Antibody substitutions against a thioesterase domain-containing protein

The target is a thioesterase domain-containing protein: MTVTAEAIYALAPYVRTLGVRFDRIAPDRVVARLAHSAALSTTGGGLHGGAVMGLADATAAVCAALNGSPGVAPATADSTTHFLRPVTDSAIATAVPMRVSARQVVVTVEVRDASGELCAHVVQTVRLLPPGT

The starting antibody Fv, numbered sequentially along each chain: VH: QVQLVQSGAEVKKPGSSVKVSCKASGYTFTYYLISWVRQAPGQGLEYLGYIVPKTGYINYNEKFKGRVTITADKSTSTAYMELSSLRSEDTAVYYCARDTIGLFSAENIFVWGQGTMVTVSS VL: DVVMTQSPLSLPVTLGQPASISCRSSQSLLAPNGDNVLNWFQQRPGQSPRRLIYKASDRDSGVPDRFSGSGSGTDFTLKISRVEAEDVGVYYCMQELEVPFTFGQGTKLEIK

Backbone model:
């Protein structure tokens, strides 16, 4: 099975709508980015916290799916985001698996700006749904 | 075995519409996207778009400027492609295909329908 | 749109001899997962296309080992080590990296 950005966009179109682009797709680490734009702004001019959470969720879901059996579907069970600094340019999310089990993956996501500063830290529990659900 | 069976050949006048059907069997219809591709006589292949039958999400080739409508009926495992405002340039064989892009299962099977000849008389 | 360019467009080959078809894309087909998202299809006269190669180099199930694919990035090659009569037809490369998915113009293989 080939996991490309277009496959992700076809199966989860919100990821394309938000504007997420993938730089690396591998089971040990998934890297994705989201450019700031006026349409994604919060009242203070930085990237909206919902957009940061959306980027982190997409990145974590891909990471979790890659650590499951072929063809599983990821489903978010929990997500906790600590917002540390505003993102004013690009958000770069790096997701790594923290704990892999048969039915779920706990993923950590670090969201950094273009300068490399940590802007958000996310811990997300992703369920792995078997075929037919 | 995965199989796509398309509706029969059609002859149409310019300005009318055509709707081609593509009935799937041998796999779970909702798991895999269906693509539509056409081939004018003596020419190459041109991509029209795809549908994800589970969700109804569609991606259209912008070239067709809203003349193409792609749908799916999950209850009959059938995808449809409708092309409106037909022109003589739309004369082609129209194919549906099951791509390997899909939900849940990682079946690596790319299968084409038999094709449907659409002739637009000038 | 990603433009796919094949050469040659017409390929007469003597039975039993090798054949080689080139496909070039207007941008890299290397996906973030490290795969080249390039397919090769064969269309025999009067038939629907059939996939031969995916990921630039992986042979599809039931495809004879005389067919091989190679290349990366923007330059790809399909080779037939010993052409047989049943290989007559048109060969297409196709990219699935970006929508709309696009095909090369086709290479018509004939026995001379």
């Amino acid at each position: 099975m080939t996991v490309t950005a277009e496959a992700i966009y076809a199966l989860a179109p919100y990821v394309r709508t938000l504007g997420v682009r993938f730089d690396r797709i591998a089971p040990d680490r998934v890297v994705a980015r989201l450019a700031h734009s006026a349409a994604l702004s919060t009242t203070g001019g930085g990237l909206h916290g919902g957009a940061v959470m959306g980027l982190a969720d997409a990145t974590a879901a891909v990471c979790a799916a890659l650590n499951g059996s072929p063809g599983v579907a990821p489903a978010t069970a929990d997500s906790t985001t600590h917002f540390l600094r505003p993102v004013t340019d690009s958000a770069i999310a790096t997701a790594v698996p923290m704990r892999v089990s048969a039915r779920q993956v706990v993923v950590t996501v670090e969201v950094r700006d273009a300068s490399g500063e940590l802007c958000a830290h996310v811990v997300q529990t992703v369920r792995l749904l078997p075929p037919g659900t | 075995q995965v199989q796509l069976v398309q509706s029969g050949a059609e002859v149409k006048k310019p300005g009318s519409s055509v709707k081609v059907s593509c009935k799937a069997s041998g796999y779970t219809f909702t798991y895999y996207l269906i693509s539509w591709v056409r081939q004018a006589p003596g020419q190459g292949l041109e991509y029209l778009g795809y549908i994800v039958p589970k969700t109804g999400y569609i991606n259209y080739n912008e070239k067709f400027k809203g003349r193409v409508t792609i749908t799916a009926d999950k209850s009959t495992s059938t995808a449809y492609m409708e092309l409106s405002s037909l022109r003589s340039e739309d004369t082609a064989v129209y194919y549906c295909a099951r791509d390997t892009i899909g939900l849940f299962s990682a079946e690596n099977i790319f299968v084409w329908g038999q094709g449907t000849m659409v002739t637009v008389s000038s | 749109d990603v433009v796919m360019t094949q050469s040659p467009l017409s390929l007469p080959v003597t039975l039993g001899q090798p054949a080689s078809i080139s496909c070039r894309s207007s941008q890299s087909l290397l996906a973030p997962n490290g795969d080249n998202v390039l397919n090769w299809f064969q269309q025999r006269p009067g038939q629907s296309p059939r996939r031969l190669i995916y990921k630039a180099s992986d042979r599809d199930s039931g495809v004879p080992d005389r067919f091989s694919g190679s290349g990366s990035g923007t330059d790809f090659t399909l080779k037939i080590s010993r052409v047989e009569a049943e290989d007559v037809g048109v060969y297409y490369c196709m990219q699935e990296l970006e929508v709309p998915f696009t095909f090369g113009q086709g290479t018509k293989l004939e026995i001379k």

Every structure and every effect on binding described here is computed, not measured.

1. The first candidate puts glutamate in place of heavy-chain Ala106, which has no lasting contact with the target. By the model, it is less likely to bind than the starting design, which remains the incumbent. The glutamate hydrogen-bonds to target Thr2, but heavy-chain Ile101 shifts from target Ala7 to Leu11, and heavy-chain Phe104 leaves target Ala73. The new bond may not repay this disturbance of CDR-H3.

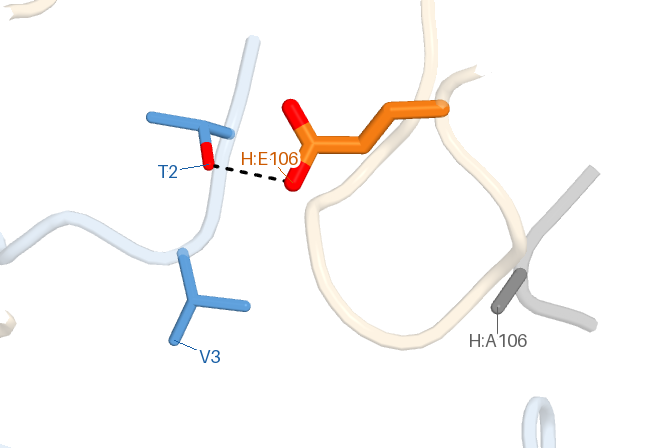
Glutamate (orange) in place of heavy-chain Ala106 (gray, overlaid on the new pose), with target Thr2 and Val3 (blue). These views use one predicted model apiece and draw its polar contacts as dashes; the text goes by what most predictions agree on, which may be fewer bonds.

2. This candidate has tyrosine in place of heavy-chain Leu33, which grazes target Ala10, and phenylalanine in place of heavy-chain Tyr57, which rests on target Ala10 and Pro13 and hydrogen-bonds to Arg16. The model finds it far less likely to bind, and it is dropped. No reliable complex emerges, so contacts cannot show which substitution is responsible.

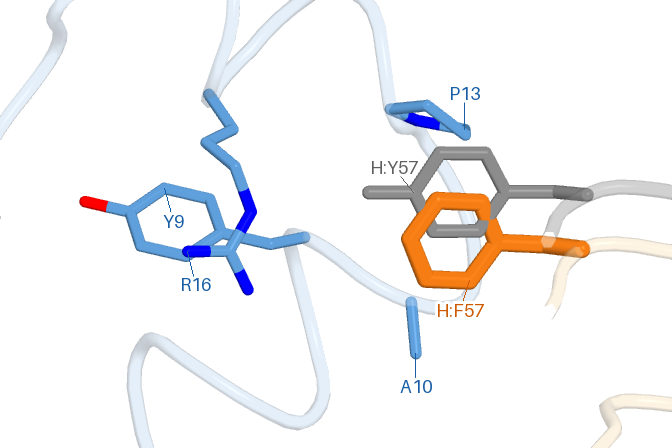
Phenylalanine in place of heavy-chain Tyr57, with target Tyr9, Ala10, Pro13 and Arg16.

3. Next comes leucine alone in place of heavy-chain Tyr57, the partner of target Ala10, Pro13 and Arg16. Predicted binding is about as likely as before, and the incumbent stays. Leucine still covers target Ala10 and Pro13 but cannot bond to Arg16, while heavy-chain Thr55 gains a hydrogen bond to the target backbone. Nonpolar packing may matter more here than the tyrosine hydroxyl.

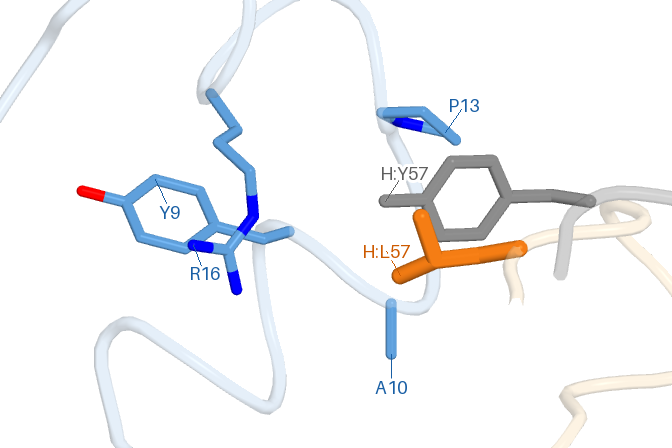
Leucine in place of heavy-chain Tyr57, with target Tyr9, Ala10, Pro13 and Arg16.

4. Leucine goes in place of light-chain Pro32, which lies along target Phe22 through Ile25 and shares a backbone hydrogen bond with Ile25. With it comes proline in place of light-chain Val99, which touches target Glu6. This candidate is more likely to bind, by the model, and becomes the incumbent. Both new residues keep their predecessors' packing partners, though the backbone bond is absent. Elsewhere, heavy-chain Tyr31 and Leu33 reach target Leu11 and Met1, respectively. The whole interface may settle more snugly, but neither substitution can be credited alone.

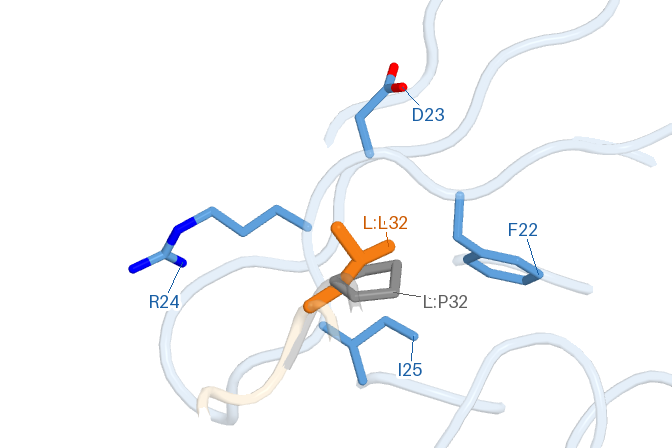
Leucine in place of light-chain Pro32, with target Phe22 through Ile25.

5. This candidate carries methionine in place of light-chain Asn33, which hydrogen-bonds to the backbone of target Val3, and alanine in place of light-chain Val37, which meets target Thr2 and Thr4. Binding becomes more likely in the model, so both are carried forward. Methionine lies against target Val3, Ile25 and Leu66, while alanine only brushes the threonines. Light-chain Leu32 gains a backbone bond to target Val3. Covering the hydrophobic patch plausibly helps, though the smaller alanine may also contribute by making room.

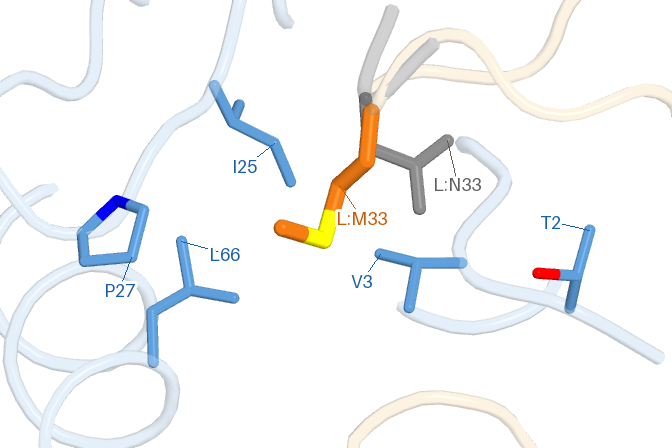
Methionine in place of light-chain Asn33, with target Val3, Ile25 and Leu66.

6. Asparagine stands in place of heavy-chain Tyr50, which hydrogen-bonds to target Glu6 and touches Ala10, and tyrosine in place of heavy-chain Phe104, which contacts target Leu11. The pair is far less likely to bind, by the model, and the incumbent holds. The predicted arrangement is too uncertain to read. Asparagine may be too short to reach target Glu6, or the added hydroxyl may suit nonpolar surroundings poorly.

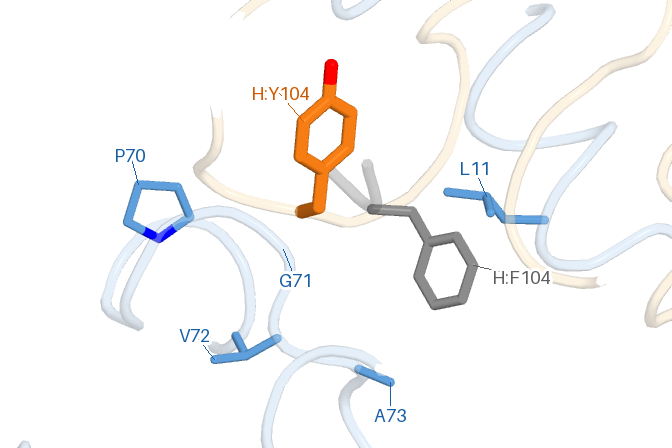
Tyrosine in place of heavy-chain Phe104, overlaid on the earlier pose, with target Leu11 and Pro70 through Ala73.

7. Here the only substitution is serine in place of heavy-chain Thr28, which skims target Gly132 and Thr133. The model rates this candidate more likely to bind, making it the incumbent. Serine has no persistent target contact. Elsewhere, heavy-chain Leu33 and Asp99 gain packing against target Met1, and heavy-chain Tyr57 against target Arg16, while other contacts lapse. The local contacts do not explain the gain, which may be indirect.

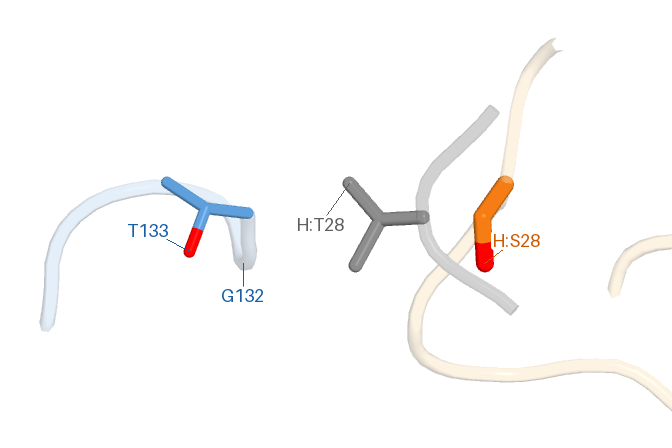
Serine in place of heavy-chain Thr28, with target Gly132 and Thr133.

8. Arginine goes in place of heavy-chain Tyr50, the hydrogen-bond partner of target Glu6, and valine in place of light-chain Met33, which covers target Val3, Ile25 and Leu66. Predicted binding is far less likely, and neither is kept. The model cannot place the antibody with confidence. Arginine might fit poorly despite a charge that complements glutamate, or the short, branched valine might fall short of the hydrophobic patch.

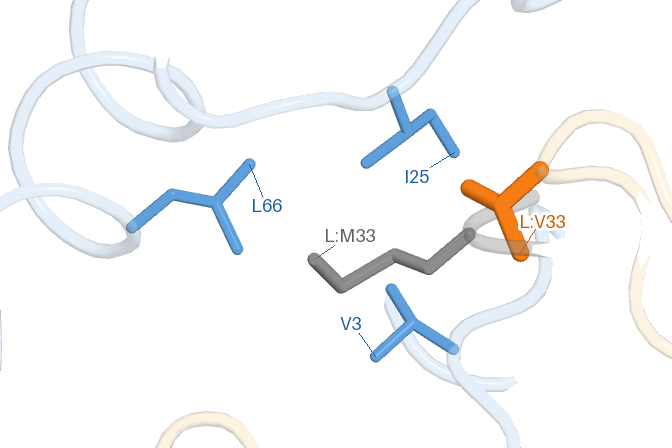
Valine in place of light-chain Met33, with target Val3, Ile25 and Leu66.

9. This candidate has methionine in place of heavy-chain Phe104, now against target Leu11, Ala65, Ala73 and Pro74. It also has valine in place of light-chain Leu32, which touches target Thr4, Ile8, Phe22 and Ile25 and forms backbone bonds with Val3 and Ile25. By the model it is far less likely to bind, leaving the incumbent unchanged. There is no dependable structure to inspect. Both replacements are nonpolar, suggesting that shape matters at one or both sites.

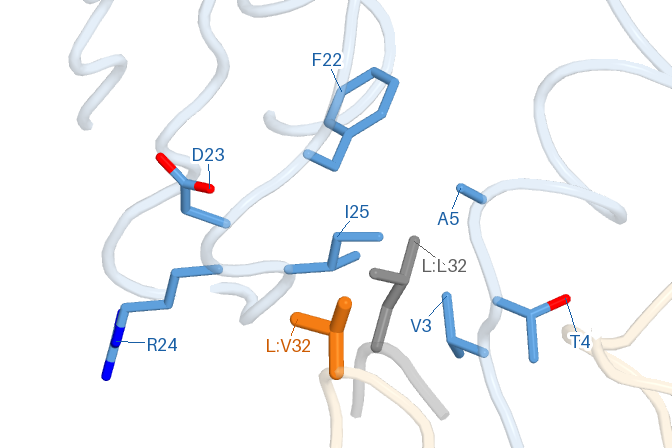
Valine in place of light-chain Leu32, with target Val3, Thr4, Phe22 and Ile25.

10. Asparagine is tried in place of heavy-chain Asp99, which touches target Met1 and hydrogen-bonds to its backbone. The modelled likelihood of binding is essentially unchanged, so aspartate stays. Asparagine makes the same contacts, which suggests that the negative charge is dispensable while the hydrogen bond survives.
■ ■ ■ ■
- _BRIEF_
Once you have found every line in the listing that holds the string "packing", copy each of them.

- _RESPONSE TO THIS TASK_
3. Next comes leucine alone in place of heavy-chain Tyr57, the partner of target Ala10, Pro13 and Arg16. Predicted binding is about as likely as before, and the incumbent stays. Leucine still covers target Ala10 and Pro13 but cannot bond to Arg16, while heavy-chain Thr55 gains a hydrogen bond to the target backbone. Nonpolar packing may matter more here than the tyrosine hydroxyl.
4. Leucine goes in place of light-chain Pro32, which lies along target Phe22 through Ile25 and shares a backbone hydrogen bond with Ile25. With it comes proline in place of light-chain Val99, which touches target Glu6. This candidate is more likely to bind, by the model, and becomes the incumbent. Both new residues keep their predecessors' packing partners, though the backbone bond is absent. Elsewhere, heavy-chain Tyr31 and Leu33 reach target Leu11 and Met1, respectively. The whole interface may settle more snugly, but neither substitution can be credited alone.
7. Here the only substitution is serine in place of heavy-chain Thr28, which skims target Gly132 and Thr133. The model rates this candidate more likely to bind, making it the incumbent. Serine has no persistent target contact. Elsewhere, heavy-chain Leu33 and Asp99 gain packing against target Met1, and heavy-chain Tyr57 against target Arg16, while other contacts lapse. The local contacts do not explain the gain, which may be indirect.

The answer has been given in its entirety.